╭──

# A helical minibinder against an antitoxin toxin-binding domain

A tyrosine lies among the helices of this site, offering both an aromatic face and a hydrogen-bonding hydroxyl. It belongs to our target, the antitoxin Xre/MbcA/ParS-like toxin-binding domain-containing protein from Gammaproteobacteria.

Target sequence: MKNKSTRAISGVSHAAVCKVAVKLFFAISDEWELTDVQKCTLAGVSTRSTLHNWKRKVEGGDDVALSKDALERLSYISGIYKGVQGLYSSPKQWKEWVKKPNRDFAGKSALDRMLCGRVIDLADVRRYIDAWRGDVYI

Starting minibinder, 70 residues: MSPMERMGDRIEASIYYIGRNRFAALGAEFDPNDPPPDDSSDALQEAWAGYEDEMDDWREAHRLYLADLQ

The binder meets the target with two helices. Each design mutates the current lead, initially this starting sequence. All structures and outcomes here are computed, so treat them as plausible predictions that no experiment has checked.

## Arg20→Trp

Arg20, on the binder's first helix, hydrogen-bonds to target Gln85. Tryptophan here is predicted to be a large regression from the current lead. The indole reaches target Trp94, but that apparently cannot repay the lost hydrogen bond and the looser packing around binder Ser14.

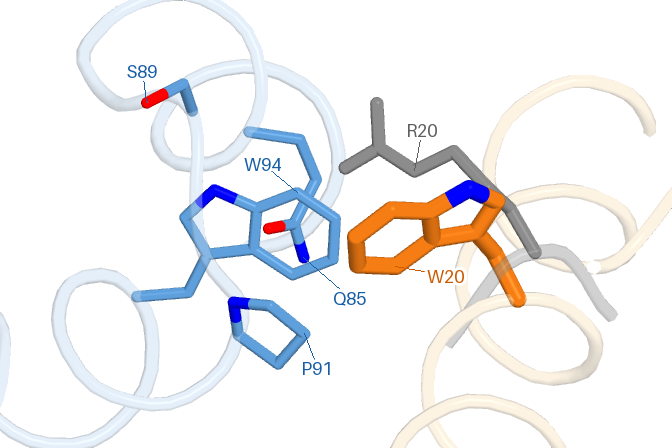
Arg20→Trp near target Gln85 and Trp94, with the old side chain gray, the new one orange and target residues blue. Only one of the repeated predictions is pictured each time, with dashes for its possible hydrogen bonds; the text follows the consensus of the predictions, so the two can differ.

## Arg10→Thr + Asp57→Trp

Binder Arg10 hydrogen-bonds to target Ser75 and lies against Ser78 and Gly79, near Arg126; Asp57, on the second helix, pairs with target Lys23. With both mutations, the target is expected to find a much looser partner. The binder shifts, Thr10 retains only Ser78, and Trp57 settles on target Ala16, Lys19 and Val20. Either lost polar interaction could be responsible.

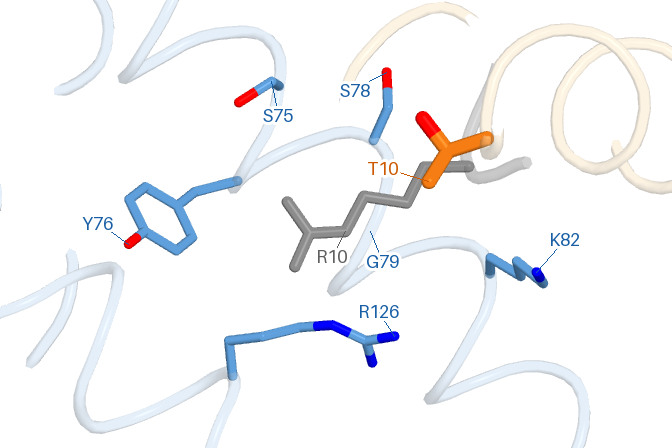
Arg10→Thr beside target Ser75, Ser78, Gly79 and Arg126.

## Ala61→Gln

╰──

● DIRECTIONS: Restate each line above exactly, keeping pictures out.

● SOLVED EXERCISE:
# A helical minibinder against an antitoxin toxin-binding domain

A tyrosine lies among the helices of this site, offering both an aromatic face and a hydrogen-bonding hydroxyl. It belongs to our target, the antitoxin Xre/MbcA/ParS-like toxin-binding domain-containing protein from Gammaproteobacteria.

Target sequence: MKNKSTRAISGVSHAAVCKVAVKLFFAISDEWELTDVQKCTLAGVSTRSTLHNWKRKVEGGDDVALSKDALERLSYISGIYKGVQGLYSSPKQWKEWVKKPNRDFAGKSALDRMLCGRVIDLADVRRYIDAWRGDVYI

Starting minibinder, 70 residues: MSPMERMGDRIEASIYYIGRNRFAALGAEFDPNDPPPDDSSDALQEAWAGYEDEMDDWREAHRLYLADLQ

The binder meets the target with two helices. Each design mutates the current lead, initially this starting sequence. All structures and outcomes here are computed, so treat them as plausible predictions that no experiment has checked.

## Arg20→Trp

Arg20, on the binder's first helix, hydrogen-bonds to target Gln85. Tryptophan here is predicted to be a large regression from the current lead. The indole reaches target Trp94, but that apparently cannot repay the lost hydrogen bond and the looser packing around binder Ser14.

Arg20→Trp near target Gln85 and Trp94, with the old side chain gray, the new one orange and target residues blue. Only one of the repeated predictions is pictured each time, with dashes for its possible hydrogen bonds; the text follows the consensus of the predictions, so the two can differ.

## Arg10→Thr + Asp57→Trp

Binder Arg10 hydrogen-bonds to target Ser75 and lies against Ser78 and Gly79, near Arg126; Asp57, on the second helix, pairs with target Lys23. With both mutations, the target is expected to find a much looser partner. The binder shifts, Thr10 retains only Ser78, and Trp57 settles on target Ala16, Lys19 and Val20. Either lost polar interaction could be responsible.

Arg10→Thr beside target Ser75, Ser78, Gly79 and Arg126.

## Ala61→Gln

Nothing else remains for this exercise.